Items from a dataset

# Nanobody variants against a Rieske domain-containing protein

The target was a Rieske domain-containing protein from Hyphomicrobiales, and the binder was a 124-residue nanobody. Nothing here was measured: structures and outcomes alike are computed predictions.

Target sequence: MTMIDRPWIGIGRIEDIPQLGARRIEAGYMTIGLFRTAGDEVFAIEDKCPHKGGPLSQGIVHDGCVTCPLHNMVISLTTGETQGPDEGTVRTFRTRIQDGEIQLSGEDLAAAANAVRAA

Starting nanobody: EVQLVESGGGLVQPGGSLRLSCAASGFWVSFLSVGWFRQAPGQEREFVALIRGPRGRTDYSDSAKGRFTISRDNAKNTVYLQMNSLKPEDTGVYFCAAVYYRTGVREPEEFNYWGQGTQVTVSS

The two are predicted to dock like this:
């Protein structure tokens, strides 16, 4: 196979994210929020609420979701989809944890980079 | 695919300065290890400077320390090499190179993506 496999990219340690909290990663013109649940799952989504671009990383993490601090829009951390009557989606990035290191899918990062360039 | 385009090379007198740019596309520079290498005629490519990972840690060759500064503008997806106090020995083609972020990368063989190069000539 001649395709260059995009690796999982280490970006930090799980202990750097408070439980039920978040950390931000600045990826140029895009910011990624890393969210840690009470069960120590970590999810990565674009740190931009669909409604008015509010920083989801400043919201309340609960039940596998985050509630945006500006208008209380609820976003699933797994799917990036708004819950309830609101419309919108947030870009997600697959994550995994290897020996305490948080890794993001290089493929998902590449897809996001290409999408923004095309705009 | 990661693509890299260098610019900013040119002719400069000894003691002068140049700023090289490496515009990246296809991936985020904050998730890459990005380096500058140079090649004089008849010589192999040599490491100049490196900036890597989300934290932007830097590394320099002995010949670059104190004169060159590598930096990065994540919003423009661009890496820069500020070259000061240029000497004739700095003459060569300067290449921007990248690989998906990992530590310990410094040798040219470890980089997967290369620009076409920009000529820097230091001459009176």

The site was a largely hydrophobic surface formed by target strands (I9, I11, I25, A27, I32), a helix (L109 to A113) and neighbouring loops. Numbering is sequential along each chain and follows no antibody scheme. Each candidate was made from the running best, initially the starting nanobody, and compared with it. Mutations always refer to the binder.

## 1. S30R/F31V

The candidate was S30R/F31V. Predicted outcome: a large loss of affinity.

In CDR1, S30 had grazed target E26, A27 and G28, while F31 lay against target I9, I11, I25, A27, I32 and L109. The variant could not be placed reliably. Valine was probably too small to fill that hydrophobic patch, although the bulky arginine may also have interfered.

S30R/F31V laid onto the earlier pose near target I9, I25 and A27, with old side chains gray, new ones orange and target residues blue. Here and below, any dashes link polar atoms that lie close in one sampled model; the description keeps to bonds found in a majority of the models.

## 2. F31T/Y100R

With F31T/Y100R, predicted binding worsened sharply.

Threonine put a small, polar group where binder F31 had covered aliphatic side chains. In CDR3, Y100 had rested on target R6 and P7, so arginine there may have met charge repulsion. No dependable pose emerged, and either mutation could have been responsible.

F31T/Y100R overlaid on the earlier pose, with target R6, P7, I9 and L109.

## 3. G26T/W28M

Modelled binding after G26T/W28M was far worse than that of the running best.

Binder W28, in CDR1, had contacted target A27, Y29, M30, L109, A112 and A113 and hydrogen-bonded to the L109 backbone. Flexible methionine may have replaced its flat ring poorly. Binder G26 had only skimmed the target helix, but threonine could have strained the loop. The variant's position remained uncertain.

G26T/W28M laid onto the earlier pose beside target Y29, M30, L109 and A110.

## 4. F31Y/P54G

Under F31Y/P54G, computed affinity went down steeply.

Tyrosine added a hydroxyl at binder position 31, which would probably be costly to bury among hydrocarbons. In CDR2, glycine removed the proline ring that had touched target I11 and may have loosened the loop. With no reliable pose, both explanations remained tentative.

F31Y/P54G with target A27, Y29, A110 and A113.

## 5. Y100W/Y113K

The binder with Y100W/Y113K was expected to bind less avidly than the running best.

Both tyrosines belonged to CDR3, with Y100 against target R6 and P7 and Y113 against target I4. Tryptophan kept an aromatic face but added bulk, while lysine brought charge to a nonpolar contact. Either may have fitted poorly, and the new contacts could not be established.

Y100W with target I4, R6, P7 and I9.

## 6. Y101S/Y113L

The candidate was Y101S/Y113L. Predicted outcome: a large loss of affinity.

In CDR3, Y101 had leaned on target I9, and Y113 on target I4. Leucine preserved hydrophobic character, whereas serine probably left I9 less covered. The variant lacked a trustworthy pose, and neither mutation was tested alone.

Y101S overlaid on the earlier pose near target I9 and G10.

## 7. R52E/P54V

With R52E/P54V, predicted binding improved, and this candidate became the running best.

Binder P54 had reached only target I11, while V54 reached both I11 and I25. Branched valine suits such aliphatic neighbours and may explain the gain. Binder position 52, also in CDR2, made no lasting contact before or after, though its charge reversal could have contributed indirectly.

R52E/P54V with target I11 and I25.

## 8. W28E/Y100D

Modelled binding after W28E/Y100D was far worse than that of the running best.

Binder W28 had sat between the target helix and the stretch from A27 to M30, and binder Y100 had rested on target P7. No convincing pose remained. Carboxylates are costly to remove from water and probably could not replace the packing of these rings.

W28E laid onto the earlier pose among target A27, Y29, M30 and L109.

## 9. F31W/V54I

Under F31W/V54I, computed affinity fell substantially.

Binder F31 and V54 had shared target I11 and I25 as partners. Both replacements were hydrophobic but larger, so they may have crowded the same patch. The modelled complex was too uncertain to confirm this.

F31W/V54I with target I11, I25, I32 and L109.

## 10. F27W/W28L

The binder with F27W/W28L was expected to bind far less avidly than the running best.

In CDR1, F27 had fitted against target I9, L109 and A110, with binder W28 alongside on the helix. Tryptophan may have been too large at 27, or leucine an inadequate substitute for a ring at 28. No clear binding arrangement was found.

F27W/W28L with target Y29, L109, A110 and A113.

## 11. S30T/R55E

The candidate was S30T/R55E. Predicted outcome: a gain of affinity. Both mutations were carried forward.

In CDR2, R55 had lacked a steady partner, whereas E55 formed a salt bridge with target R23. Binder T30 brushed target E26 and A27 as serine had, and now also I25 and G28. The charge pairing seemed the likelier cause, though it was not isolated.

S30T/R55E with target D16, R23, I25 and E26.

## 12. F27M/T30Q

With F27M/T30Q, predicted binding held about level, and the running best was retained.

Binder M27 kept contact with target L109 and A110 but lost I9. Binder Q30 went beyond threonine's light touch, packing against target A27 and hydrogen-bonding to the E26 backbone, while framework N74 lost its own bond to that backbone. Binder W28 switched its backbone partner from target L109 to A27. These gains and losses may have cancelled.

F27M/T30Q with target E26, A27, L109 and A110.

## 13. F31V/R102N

TASK DIRECTIONS: Render the whole set of entries again, exactly as given.

WRITTEN REPLY:
# Nanobody variants against a Rieske domain-containing protein

The target was a Rieske domain-containing protein from Hyphomicrobiales, and the binder was a 124-residue nanobody. Nothing here was measured: structures and outcomes alike are computed predictions.

Target sequence: MTMIDRPWIGIGRIEDIPQLGARRIEAGYMTIGLFRTAGDEVFAIEDKCPHKGGPLSQGIVHDGCVTCPLHNMVISLTTGETQGPDEGTVRTFRTRIQDGEIQLSGEDLAAAANAVRAA

Starting nanobody: EVQLVESGGGLVQPGGSLRLSCAASGFWVSFLSVGWFRQAPGQEREFVALIRGPRGRTDYSDSAKGRFTISRDNAKNTVYLQMNSLKPEDTGVYFCAAVYYRTGVREPEEFNYWGQGTQVTVSS

The two are predicted to dock like this:
């Protein structure tokens, strides 16, 4: 196979994210929020609420979701989809944890980079 | 695919300065290890400077320390090499190179993506 496999990219340690909290990663013109649940799952989504671009990383993490601090829009951390009557989606990035290191899918990062360039 | 385009090379007198740019596309520079290498005629490519990972840690060759500064503008997806106090020995083609972020990368063989190069000539 001649395709260059995009690796999982280490970006930090799980202990750097408070439980039920978040950390931000600045990826140029895009910011990624890393969210840690009470069960120590970590999810990565674009740190931009669909409604008015509010920083989801400043919201309340609960039940596998985050509630945006500006208008209380609820976003699933797994799917990036708004819950309830609101419309919108947030870009997600697959994550995994290897020996305490948080890794993001290089493929998902590449897809996001290409999408923004095309705009 | 990661693509890299260098610019900013040119002719400069000894003691002068140049700023090289490496515009990246296809991936985020904050998730890459990005380096500058140079090649004089008849010589192999040599490491100049490196900036890597989300934290932007830097590394320099002995010949670059104190004169060159590598930096990065994540919003423009661009890496820069500020070259000061240029000497004739700095003459060569300067290449921007990248690989998906990992530590310990410094040798040219470890980089997967290369620009076409920009000529820097230091001459009176």

The site was a largely hydrophobic surface formed by target strands (I9, I11, I25, A27, I32), a helix (L109 to A113) and neighbouring loops. Numbering is sequential along each chain and follows no antibody scheme. Each candidate was made from the running best, initially the starting nanobody, and compared with it. Mutations always refer to the binder.

## 1. S30R/F31V

The candidate was S30R/F31V. Predicted outcome: a large loss of affinity.

In CDR1, S30 had grazed target E26, A27 and G28, while F31 lay against target I9, I11, I25, A27, I32 and L109. The variant could not be placed reliably. Valine was probably too small to fill that hydrophobic patch, although the bulky arginine may also have interfered.

S30R/F31V laid onto the earlier pose near target I9, I25 and A27, with old side chains gray, new ones orange and target residues blue. Here and below, any dashes link polar atoms that lie close in one sampled model; the description keeps to bonds found in a majority of the models.

## 2. F31T/Y100R

With F31T/Y100R, predicted binding worsened sharply.

Threonine put a small, polar group where binder F31 had covered aliphatic side chains. In CDR3, Y100 had rested on target R6 and P7, so arginine there may have met charge repulsion. No dependable pose emerged, and either mutation could have been responsible.

F31T/Y100R overlaid on the earlier pose, with target R6, P7, I9 and L109.

## 3. G26T/W28M

Modelled binding after G26T/W28M was far worse than that of the running best.

Binder W28, in CDR1, had contacted target A27, Y29, M30, L109, A112 and A113 and hydrogen-bonded to the L109 backbone. Flexible methionine may have replaced its flat ring poorly. Binder G26 had only skimmed the target helix, but threonine could have strained the loop. The variant's position remained uncertain.

G26T/W28M laid onto the earlier pose beside target Y29, M30, L109 and A110.

## 4. F31Y/P54G

Under F31Y/P54G, computed affinity went down steeply.

Tyrosine added a hydroxyl at binder position 31, which would probably be costly to bury among hydrocarbons. In CDR2, glycine removed the proline ring that had touched target I11 and may have loosened the loop. With no reliable pose, both explanations remained tentative.

F31Y/P54G with target A27, Y29, A110 and A113.

## 5. Y100W/Y113K

The binder with Y100W/Y113K was expected to bind less avidly than the running best.

Both tyrosines belonged to CDR3, with Y100 against target R6 and P7 and Y113 against target I4. Tryptophan kept an aromatic face but added bulk, while lysine brought charge to a nonpolar contact. Either may have fitted poorly, and the new contacts could not be established.

Y100W with target I4, R6, P7 and I9.

## 6. Y101S/Y113L

The candidate was Y101S/Y113L. Predicted outcome: a large loss of affinity.

In CDR3, Y101 had leaned on target I9, and Y113 on target I4. Leucine preserved hydrophobic character, whereas serine probably left I9 less covered. The variant lacked a trustworthy pose, and neither mutation was tested alone.

Y101S overlaid on the earlier pose near target I9 and G10.

## 7. R52E/P54V

With R52E/P54V, predicted binding improved, and this candidate became the running best.

Binder P54 had reached only target I11, while V54 reached both I11 and I25. Branched valine suits such aliphatic neighbours and may explain the gain. Binder position 52, also in CDR2, made no lasting contact before or after, though its charge reversal could have contributed indirectly.

R52E/P54V with target I11 and I25.

## 8. W28E/Y100D

Modelled binding after W28E/Y100D was far worse than that of the running best.

Binder W28 had sat between the target helix and the stretch from A27 to M30, and binder Y100 had rested on target P7. No convincing pose remained. Carboxylates are costly to remove from water and probably could not replace the packing of these rings.

W28E laid onto the earlier pose among target A27, Y29, M30 and L109.

## 9. F31W/V54I

Under F31W/V54I, computed affinity fell substantially.

Binder F31 and V54 had shared target I11 and I25 as partners. Both replacements were hydrophobic but larger, so they may have crowded the same patch. The modelled complex was too uncertain to confirm this.

F31W/V54I with target I11, I25, I32 and L109.

## 10. F27W/W28L

The binder with F27W/W28L was expected to bind far less avidly than the running best.

In CDR1, F27 had fitted against target I9, L109 and A110, with binder W28 alongside on the helix. Tryptophan may have been too large at 27, or leucine an inadequate substitute for a ring at 28. No clear binding arrangement was found.

F27W/W28L with target Y29, L109, A110 and A113.

## 11. S30T/R55E

The candidate was S30T/R55E. Predicted outcome: a gain of affinity. Both mutations were carried forward.

In CDR2, R55 had lacked a steady partner, whereas E55 formed a salt bridge with target R23. Binder T30 brushed target E26 and A27 as serine had, and now also I25 and G28. The charge pairing seemed the likelier cause, though it was not isolated.

S30T/R55E with target D16, R23, I25 and E26.

## 12. F27M/T30Q

With F27M/T30Q, predicted binding held about level, and the running best was retained.

Binder M27 kept contact with target L109 and A110 but lost I9. Binder Q30 went beyond threonine's light touch, packing against target A27 and hydrogen-bonding to the E26 backbone, while framework N74 lost its own bond to that backbone. Binder W28 switched its backbone partner from target L109 to A27. These gains and losses may have cancelled.

F27M/T30Q with target E26, A27, L109 and A110.

## 13. F31V/R102N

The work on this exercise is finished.